• **EXERCISE DETAILS**
When you restate the data, keep every word as it is and drop the images.

━━ DATA PROVIDED ━━

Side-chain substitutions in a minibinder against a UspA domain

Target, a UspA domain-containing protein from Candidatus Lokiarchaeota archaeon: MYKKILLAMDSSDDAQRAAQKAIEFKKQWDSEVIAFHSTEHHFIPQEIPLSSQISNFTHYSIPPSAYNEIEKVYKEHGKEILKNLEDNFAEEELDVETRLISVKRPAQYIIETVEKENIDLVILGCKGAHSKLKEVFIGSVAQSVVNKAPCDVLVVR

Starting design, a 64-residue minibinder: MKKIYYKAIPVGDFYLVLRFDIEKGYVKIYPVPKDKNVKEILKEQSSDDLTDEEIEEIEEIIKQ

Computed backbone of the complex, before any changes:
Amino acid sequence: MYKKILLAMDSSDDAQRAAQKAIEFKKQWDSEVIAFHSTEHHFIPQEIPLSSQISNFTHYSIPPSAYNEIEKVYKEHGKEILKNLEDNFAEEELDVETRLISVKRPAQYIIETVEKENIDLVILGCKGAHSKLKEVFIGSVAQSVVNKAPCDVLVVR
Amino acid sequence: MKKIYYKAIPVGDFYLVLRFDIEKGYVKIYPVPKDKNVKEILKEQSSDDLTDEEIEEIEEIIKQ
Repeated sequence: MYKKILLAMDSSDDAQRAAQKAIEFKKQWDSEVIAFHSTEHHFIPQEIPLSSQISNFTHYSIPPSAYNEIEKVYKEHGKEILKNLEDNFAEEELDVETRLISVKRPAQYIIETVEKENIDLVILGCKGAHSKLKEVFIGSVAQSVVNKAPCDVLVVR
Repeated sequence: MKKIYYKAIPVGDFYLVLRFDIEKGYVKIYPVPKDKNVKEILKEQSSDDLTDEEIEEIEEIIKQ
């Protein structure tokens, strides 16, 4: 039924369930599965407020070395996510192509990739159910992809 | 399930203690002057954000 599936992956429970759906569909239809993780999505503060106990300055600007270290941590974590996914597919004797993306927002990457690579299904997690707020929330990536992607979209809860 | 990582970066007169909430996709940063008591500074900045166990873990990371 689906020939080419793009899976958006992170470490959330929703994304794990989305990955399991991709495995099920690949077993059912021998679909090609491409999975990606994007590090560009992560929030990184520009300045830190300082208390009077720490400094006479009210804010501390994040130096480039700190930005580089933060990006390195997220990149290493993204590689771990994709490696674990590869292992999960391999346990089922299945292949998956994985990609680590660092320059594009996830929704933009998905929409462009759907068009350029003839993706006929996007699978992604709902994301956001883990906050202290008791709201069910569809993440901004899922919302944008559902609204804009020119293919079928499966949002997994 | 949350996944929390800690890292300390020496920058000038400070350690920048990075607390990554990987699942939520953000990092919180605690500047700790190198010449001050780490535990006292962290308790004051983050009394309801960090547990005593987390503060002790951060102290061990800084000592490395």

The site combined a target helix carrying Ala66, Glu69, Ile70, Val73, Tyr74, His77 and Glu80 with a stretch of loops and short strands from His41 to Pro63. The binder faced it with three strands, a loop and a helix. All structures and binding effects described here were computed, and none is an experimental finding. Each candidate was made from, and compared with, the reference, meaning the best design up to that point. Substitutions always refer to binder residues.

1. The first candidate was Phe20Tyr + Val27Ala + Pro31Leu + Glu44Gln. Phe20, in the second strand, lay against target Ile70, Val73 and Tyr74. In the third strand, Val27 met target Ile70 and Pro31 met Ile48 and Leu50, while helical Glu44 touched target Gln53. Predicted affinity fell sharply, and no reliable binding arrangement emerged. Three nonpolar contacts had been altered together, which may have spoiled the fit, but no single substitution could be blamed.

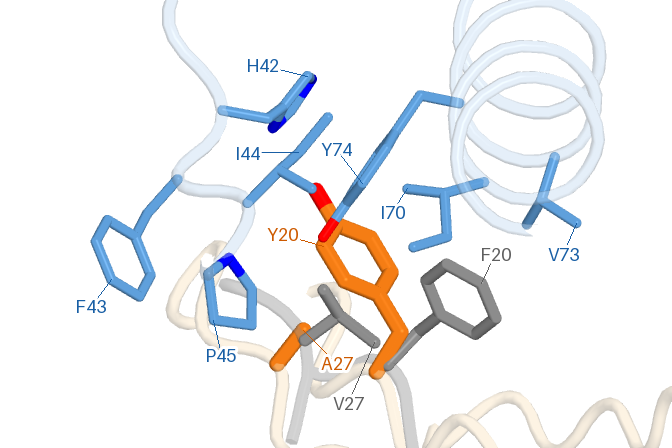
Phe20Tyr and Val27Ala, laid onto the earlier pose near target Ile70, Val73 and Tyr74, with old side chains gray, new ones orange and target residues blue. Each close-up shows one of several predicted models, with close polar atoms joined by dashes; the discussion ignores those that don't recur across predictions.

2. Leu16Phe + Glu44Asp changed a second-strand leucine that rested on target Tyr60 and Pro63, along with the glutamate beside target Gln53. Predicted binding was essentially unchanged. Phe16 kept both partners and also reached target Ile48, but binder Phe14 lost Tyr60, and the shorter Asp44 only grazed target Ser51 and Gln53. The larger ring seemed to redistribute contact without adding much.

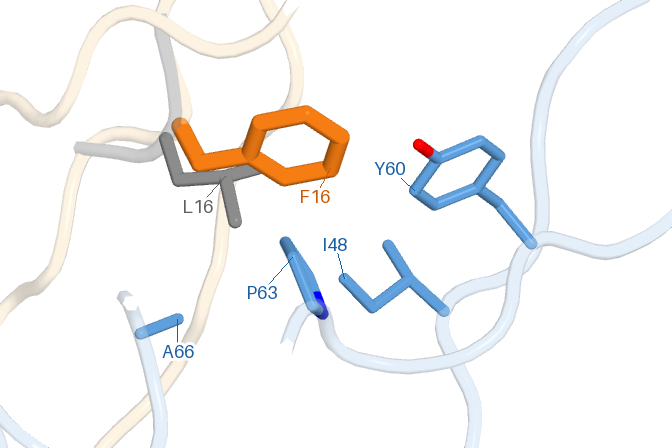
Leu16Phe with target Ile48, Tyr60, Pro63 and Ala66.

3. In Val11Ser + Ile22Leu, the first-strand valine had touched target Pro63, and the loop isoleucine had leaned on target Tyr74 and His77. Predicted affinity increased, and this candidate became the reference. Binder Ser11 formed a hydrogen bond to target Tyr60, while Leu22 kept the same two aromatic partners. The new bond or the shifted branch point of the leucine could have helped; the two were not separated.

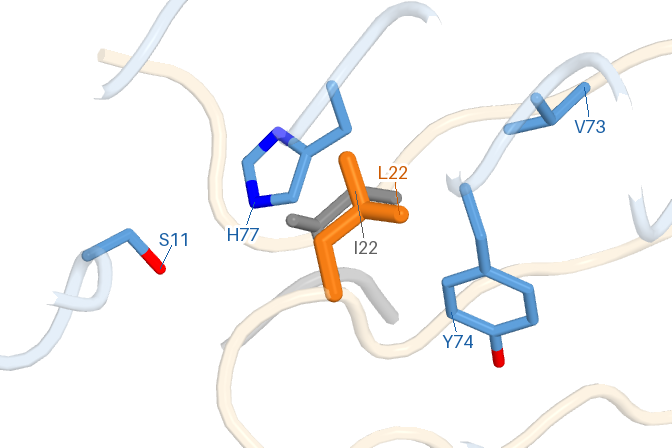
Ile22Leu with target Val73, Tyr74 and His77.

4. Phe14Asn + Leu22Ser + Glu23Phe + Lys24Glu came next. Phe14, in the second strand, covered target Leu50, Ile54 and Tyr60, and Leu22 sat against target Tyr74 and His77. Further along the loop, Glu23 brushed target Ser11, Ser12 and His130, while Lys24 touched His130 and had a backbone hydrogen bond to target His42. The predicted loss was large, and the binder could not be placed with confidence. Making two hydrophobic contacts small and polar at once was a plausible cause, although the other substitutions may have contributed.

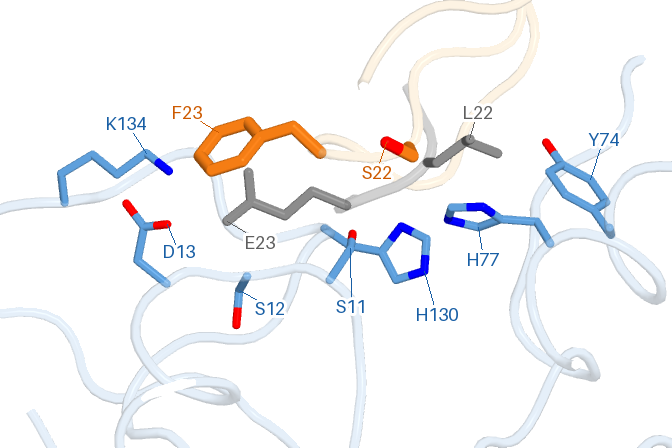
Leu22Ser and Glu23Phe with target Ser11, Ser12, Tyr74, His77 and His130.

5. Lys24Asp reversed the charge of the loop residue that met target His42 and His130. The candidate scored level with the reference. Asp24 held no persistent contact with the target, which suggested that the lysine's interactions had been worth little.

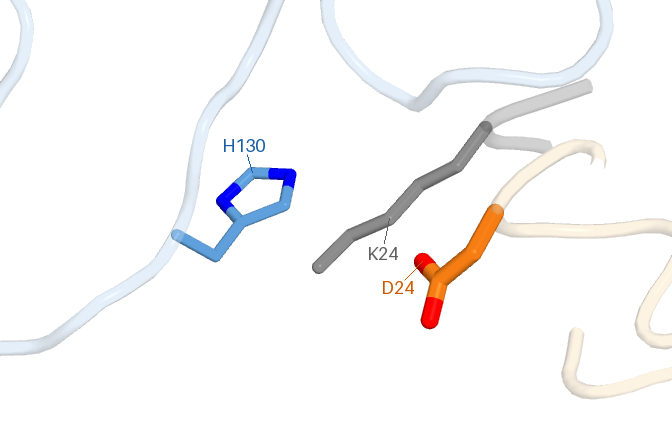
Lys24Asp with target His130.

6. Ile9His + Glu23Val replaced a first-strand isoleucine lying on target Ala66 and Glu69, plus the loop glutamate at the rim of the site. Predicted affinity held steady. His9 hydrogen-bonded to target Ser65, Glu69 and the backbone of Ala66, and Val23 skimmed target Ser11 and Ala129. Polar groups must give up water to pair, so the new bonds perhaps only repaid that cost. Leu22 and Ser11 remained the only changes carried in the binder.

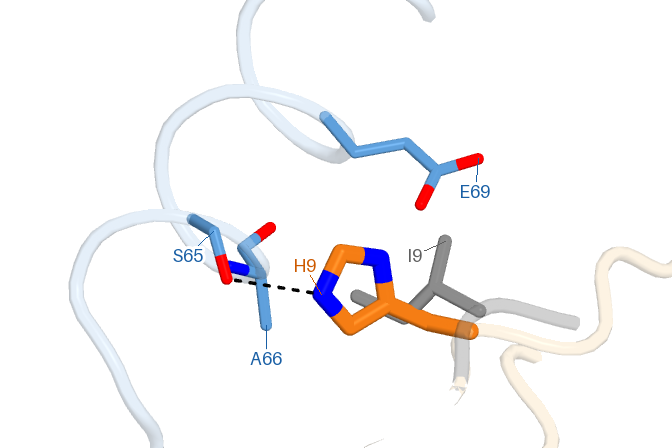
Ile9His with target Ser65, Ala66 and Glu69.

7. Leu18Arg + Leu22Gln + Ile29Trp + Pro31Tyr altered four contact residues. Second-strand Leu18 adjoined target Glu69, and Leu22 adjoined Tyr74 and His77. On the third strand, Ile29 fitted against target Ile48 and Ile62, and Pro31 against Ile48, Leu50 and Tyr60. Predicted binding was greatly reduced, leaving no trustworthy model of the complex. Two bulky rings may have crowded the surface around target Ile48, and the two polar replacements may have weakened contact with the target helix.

━━━

• **OUTPUT OF THE TASK**
Side-chain substitutions in a minibinder against a UspA domain

Target, a UspA domain-containing protein from Candidatus Lokiarchaeota archaeon: MYKKILLAMDSSDDAQRAAQKAIEFKKQWDSEVIAFHSTEHHFIPQEIPLSSQISNFTHYSIPPSAYNEIEKVYKEHGKEILKNLEDNFAEEELDVETRLISVKRPAQYIIETVEKENIDLVILGCKGAHSKLKEVFIGSVAQSVVNKAPCDVLVVR

Starting design, a 64-residue minibinder: MKKIYYKAIPVGDFYLVLRFDIEKGYVKIYPVPKDKNVKEILKEQSSDDLTDEEIEEIEEIIKQ

Computed backbone of the complex, before any changes:
Amino acid sequence: MYKKILLAMDSSDDAQRAAQKAIEFKKQWDSEVIAFHSTEHHFIPQEIPLSSQISNFTHYSIPPSAYNEIEKVYKEHGKEILKNLEDNFAEEELDVETRLISVKRPAQYIIETVEKENIDLVILGCKGAHSKLKEVFIGSVAQSVVNKAPCDVLVVR
Amino acid sequence: MKKIYYKAIPVGDFYLVLRFDIEKGYVKIYPVPKDKNVKEILKEQSSDDLTDEEIEEIEEIIKQ
Repeated sequence: MYKKILLAMDSSDDAQRAAQKAIEFKKQWDSEVIAFHSTEHHFIPQEIPLSSQISNFTHYSIPPSAYNEIEKVYKEHGKEILKNLEDNFAEEELDVETRLISVKRPAQYIIETVEKENIDLVILGCKGAHSKLKEVFIGSVAQSVVNKAPCDVLVVR
Repeated sequence: MKKIYYKAIPVGDFYLVLRFDIEKGYVKIYPVPKDKNVKEILKEQSSDDLTDEEIEEIEEIIKQ
């Protein structure tokens, strides 16, 4: 039924369930599965407020070395996510192509990739159910992809 | 399930203690002057954000 599936992956429970759906569909239809993780999505503060106990300055600007270290941590974590996914597919004797993306927002990457690579299904997690707020929330990536992607979209809860 | 990582970066007169909430996709940063008591500074900045166990873990990371 689906020939080419793009899976958006992170470490959330929703994304794990989305990955399991991709495995099920690949077993059912021998679909090609491409999975990606994007590090560009992560929030990184520009300045830190300082208390009077720490400094006479009210804010501390994040130096480039700190930005580089933060990006390195997220990149290493993204590689771990994709490696674990590869292992999960391999346990089922299945292949998956994985990609680590660092320059594009996830929704933009998905929409462009759907068009350029003839993706006929996007699978992604709902994301956001883990906050202290008791709201069910569809993440901004899922919302944008559902609204804009020119293919079928499966949002997994 | 949350996944929390800690890292300390020496920058000038400070350690920048990075607390990554990987699942939520953000990092919180605690500047700790190198010449001050780490535990006292962290308790004051983050009394309801960090547990005593987390503060002790951060102290061990800084000592490395």

The site combined a target helix carrying Ala66, Glu69, Ile70, Val73, Tyr74, His77 and Glu80 with a stretch of loops and short strands from His41 to Pro63. The binder faced it with three strands, a loop and a helix. All structures and binding effects described here were computed, and none is an experimental finding. Each candidate was made from, and compared with, the reference, meaning the best design up to that point. Substitutions always refer to binder residues.

1. The first candidate was Phe20Tyr + Val27Ala + Pro31Leu + Glu44Gln. Phe20, in the second strand, lay against target Ile70, Val73 and Tyr74. In the third strand, Val27 met target Ile70 and Pro31 met Ile48 and Leu50, while helical Glu44 touched target Gln53. Predicted affinity fell sharply, and no reliable binding arrangement emerged. Three nonpolar contacts had been altered together, which may have spoiled the fit, but no single substitution could be blamed.

Phe20Tyr and Val27Ala, laid onto the earlier pose near target Ile70, Val73 and Tyr74, with old side chains gray, new ones orange and target residues blue. Each close-up shows one of several predicted models, with close polar atoms joined by dashes; the discussion ignores those that don't recur across predictions.

2. Leu16Phe + Glu44Asp changed a second-strand leucine that rested on target Tyr60 and Pro63, along with the glutamate beside target Gln53. Predicted binding was essentially unchanged. Phe16 kept both partners and also reached target Ile48, but binder Phe14 lost Tyr60, and the shorter Asp44 only grazed target Ser51 and Gln53. The larger ring seemed to redistribute contact without adding much.

Leu16Phe with target Ile48, Tyr60, Pro63 and Ala66.

3. In Val11Ser + Ile22Leu, the first-strand valine had touched target Pro63, and the loop isoleucine had leaned on target Tyr74 and His77. Predicted affinity increased, and this candidate became the reference. Binder Ser11 formed a hydrogen bond to target Tyr60, while Leu22 kept the same two aromatic partners. The new bond or the shifted branch point of the leucine could have helped; the two were not separated.

Ile22Leu with target Val73, Tyr74 and His77.

4. Phe14Asn + Leu22Ser + Glu23Phe + Lys24Glu came next. Phe14, in the second strand, covered target Leu50, Ile54 and Tyr60, and Leu22 sat against target Tyr74 and His77. Further along the loop, Glu23 brushed target Ser11, Ser12 and His130, while Lys24 touched His130 and had a backbone hydrogen bond to target His42. The predicted loss was large, and the binder could not be placed with confidence. Making two hydrophobic contacts small and polar at once was a plausible cause, although the other substitutions may have contributed.

Leu22Ser and Glu23Phe with target Ser11, Ser12, Tyr74, His77 and His130.

5. Lys24Asp reversed the charge of the loop residue that met target His42 and His130. The candidate scored level with the reference. Asp24 held no persistent contact with the target, which suggested that the lysine's interactions had been worth little.

Lys24Asp with target His130.

6. Ile9His + Glu23Val replaced a first-strand isoleucine lying on target Ala66 and Glu69, plus the loop glutamate at the rim of the site. Predicted affinity held steady. His9 hydrogen-bonded to target Ser65, Glu69 and the backbone of Ala66, and Val23 skimmed target Ser11 and Ala129. Polar groups must give up water to pair, so the new bonds perhaps only repaid that cost. Leu22 and Ser11 remained the only changes carried in the binder.

Ile9His with target Ser65, Ala66 and Glu69.

7. Leu18Arg + Leu22Gln + Ile29Trp + Pro31Tyr altered four contact residues. Second-strand Leu18 adjoined target Glu69, and Leu22 adjoined Tyr74 and His77. On the third strand, Ile29 fitted against target Ile48 and Ile62, and Pro31 against Ile48, Leu50 and Tyr60. Predicted binding was greatly reduced, leaving no trustworthy model of the complex. Two bulky rings may have crowded the surface around target Ile48, and the two polar replacements may have weakened contact with the target helix.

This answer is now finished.